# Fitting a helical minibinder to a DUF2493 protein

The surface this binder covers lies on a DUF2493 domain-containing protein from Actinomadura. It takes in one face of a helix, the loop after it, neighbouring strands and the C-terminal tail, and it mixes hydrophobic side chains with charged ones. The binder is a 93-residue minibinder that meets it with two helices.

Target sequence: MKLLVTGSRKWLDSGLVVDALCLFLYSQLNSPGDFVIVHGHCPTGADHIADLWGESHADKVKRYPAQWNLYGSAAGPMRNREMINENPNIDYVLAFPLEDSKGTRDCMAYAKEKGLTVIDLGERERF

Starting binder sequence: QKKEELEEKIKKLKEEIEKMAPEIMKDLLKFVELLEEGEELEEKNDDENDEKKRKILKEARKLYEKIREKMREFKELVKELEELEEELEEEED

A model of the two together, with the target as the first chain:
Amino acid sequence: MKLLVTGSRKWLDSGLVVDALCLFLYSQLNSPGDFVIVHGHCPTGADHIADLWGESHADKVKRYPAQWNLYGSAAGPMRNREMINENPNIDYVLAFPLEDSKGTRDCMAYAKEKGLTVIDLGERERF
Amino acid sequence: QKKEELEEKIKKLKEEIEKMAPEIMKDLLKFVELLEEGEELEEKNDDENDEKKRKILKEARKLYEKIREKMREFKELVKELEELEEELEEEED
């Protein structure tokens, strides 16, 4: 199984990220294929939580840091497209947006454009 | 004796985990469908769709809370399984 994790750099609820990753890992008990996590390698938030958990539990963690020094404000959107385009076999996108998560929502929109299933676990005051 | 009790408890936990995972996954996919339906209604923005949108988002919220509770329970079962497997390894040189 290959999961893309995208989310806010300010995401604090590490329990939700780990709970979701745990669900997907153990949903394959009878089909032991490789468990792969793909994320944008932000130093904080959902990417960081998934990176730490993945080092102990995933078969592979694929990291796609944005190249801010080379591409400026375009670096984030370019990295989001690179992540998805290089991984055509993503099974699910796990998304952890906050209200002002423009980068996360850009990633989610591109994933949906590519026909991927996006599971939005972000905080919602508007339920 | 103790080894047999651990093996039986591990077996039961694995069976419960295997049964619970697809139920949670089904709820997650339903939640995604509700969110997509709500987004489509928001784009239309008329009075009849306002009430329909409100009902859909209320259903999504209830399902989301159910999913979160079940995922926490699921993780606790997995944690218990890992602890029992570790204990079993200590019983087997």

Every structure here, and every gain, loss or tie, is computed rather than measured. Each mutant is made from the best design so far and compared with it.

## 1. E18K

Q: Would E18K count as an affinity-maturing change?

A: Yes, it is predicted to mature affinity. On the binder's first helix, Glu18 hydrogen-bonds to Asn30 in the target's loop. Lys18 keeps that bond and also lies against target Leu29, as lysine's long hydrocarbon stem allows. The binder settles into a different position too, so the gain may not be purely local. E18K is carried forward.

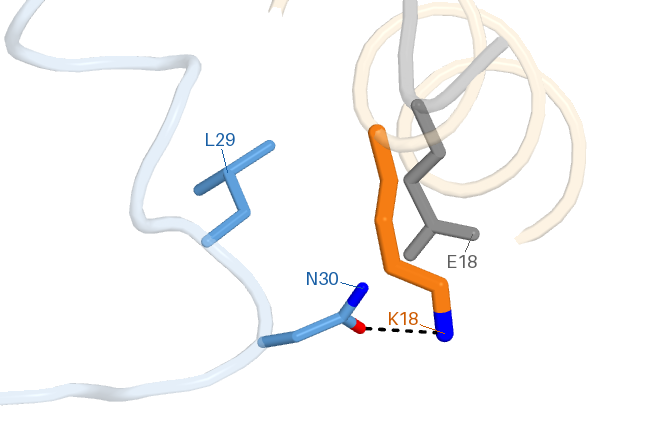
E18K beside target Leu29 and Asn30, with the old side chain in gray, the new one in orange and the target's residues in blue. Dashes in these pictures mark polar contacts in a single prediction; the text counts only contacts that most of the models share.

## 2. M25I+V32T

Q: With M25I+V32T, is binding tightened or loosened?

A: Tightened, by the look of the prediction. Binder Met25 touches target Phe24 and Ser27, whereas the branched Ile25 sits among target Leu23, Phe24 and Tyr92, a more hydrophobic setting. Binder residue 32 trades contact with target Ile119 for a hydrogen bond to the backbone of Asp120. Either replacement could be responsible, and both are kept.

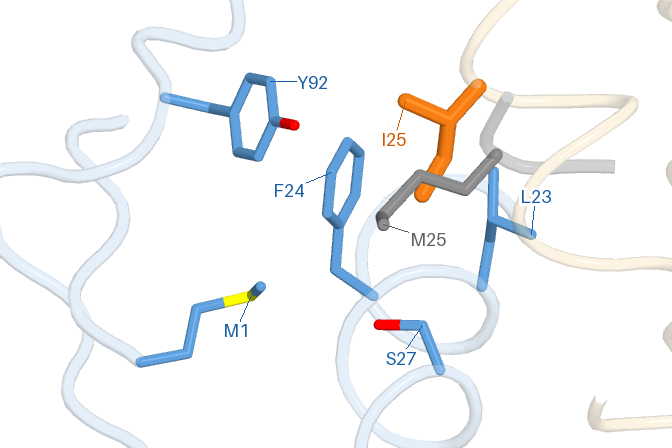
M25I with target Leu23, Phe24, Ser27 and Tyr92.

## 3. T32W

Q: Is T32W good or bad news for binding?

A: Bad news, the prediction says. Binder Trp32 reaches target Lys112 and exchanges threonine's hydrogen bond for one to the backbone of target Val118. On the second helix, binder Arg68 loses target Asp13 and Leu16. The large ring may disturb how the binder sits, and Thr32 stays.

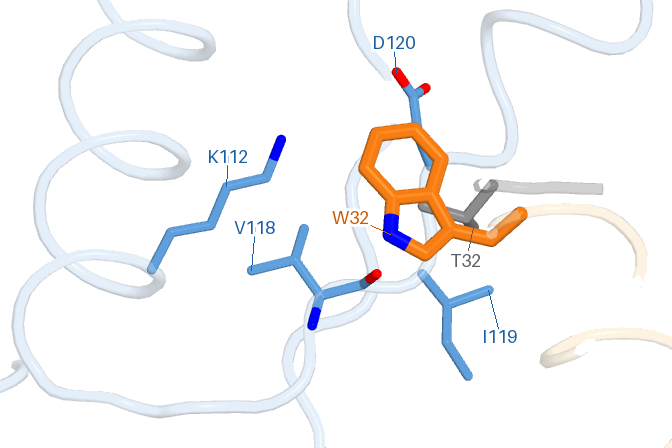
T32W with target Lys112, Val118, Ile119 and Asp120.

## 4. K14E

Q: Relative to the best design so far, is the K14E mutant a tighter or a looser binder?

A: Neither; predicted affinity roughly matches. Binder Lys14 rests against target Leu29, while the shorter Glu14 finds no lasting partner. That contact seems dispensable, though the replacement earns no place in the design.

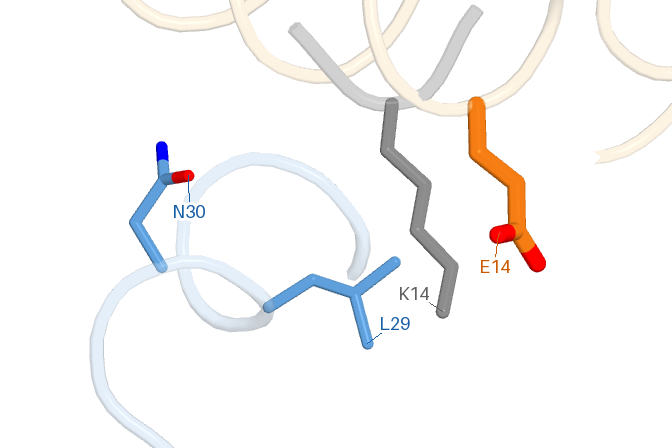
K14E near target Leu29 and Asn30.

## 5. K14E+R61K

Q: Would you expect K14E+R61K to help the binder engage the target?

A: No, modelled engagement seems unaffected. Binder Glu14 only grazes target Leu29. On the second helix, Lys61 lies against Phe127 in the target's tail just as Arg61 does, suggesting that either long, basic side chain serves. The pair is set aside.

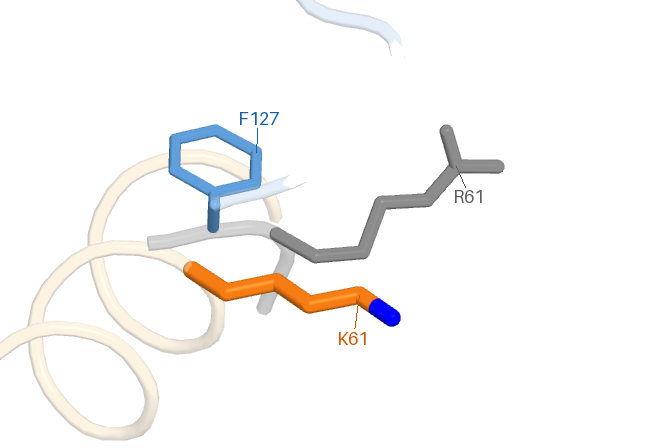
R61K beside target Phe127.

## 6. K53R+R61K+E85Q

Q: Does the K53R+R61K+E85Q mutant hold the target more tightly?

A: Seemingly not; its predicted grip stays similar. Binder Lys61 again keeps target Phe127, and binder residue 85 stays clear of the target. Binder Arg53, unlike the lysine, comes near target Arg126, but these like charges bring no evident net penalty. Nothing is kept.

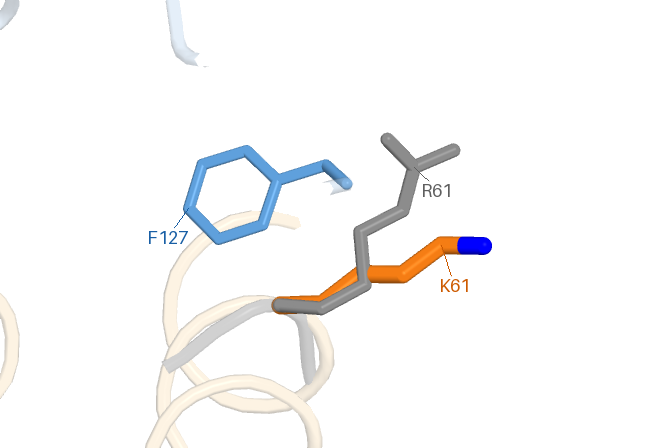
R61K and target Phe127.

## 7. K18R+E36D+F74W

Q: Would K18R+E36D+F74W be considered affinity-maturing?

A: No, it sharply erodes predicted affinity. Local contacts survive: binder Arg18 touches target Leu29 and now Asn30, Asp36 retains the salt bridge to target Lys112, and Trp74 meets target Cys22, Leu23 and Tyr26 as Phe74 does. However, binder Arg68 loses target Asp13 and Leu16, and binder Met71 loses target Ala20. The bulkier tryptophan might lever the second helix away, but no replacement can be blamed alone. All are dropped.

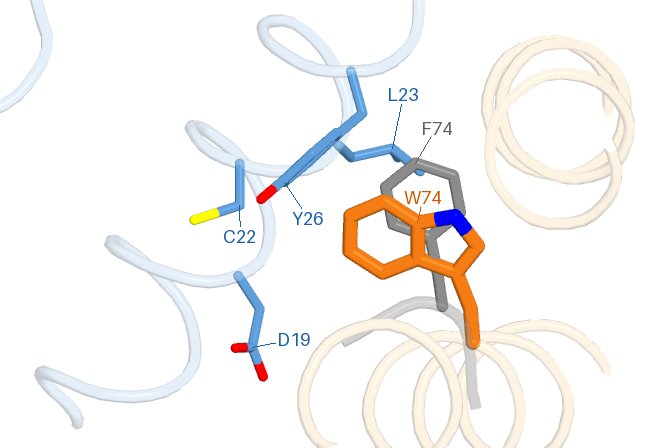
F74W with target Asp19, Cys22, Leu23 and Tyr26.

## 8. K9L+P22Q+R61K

:::

→ What you are asked to do: An exact copy of the lines above, from the one containing "## 2. M25I+V32T" through the one containing "A: Tightened, by", is the whole of the answer.

→ Exercise output:
## 2. M25I+V32T

Q: With M25I+V32T, is binding tightened or loosened?

A: Tightened, by the look of the prediction. Binder Met25 touches target Phe24 and Ser27, whereas the branched Ile25 sits among target Leu23, Phe24 and Tyr92, a more hydrophobic setting. Binder residue 32 trades contact with target Ile119 for a hydrogen bond to the backbone of Asp120. Either replacement could be responsible, and both are kept.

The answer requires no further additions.